Dataset excerpts:
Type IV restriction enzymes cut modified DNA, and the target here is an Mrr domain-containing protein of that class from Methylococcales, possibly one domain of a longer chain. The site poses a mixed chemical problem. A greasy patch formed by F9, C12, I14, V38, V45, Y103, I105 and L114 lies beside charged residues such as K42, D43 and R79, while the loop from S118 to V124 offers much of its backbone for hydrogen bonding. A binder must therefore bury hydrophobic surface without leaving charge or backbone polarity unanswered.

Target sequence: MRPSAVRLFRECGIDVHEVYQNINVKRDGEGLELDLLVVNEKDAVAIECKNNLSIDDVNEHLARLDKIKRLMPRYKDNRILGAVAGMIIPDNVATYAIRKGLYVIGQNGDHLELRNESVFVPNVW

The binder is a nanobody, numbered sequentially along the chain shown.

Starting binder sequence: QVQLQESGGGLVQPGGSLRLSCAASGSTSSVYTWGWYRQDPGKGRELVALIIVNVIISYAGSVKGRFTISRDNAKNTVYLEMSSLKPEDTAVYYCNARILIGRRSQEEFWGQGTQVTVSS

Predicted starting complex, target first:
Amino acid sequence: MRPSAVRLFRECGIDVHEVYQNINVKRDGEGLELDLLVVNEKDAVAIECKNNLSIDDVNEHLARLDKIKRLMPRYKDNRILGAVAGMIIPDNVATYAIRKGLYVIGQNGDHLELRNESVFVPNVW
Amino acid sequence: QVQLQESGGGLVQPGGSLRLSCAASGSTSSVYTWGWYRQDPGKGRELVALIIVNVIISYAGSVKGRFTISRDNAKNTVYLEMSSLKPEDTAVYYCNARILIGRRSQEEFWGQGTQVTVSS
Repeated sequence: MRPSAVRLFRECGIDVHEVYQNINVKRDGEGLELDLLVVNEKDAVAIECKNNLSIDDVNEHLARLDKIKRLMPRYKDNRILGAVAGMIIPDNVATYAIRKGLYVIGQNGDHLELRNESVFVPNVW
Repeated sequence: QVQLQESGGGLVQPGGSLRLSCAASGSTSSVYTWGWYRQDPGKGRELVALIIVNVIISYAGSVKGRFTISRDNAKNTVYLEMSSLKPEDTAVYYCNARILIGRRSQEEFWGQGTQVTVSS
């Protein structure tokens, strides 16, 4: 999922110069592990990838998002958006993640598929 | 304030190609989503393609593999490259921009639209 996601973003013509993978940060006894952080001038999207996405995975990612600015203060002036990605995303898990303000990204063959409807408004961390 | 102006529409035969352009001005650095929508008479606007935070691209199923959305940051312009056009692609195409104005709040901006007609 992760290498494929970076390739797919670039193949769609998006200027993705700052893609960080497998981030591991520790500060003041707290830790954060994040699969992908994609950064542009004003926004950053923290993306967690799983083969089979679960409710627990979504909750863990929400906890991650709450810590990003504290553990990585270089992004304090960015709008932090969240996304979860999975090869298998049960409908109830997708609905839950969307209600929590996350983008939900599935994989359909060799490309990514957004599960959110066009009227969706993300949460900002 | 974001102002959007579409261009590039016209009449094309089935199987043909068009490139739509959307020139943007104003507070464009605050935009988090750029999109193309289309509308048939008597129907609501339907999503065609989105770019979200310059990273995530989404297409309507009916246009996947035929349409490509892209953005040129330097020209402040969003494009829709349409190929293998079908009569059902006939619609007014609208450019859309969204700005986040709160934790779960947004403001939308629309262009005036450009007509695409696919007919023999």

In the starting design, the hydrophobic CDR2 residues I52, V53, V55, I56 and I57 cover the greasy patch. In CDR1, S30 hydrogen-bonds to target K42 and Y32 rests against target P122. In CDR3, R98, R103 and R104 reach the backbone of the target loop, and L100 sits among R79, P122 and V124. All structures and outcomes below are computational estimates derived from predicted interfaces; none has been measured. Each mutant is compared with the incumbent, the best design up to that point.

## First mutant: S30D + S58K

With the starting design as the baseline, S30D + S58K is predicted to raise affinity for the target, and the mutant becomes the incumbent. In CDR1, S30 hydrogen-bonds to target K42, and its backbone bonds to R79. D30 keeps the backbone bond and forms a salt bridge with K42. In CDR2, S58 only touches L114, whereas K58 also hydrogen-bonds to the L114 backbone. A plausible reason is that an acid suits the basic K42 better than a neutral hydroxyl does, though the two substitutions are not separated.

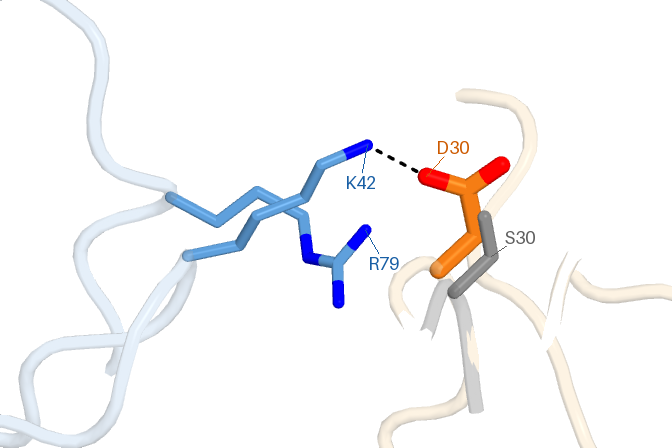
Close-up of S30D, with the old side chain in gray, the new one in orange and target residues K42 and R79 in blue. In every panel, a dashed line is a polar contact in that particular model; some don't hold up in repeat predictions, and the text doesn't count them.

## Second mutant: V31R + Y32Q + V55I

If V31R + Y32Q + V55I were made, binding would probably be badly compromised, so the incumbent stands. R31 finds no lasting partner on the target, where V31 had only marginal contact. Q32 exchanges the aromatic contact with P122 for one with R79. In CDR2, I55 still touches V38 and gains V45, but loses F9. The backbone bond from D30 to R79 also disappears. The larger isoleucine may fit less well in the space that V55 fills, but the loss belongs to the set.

(TASK DETAILS)
Could you output exactly the lines above, from the line with "In the starting" up to and including the line with "## Second mutant: V31R + Y32Q + V55I", and nothing else, skipping the pictures?

(SOLUTION FOR THIS PROBLEM)
In the starting design, the hydrophobic CDR2 residues I52, V53, V55, I56 and I57 cover the greasy patch. In CDR1, S30 hydrogen-bonds to target K42 and Y32 rests against target P122. In CDR3, R98, R103 and R104 reach the backbone of the target loop, and L100 sits among R79, P122 and V124. All structures and outcomes below are computational estimates derived from predicted interfaces; none has been measured. Each mutant is compared with the incumbent, the best design up to that point.

## First mutant: S30D + S58K

With the starting design as the baseline, S30D + S58K is predicted to raise affinity for the target, and the mutant becomes the incumbent. In CDR1, S30 hydrogen-bonds to target K42, and its backbone bonds to R79. D30 keeps the backbone bond and forms a salt bridge with K42. In CDR2, S58 only touches L114, whereas K58 also hydrogen-bonds to the L114 backbone. A plausible reason is that an acid suits the basic K42 better than a neutral hydroxyl does, though the two substitutions are not separated.

Close-up of S30D, with the old side chain in gray, the new one in orange and target residues K42 and R79 in blue. In every panel, a dashed line is a polar contact in that particular model; some don't hold up in repeat predictions, and the text doesn't count them.

## Second mutant: V31R + Y32Q + V55I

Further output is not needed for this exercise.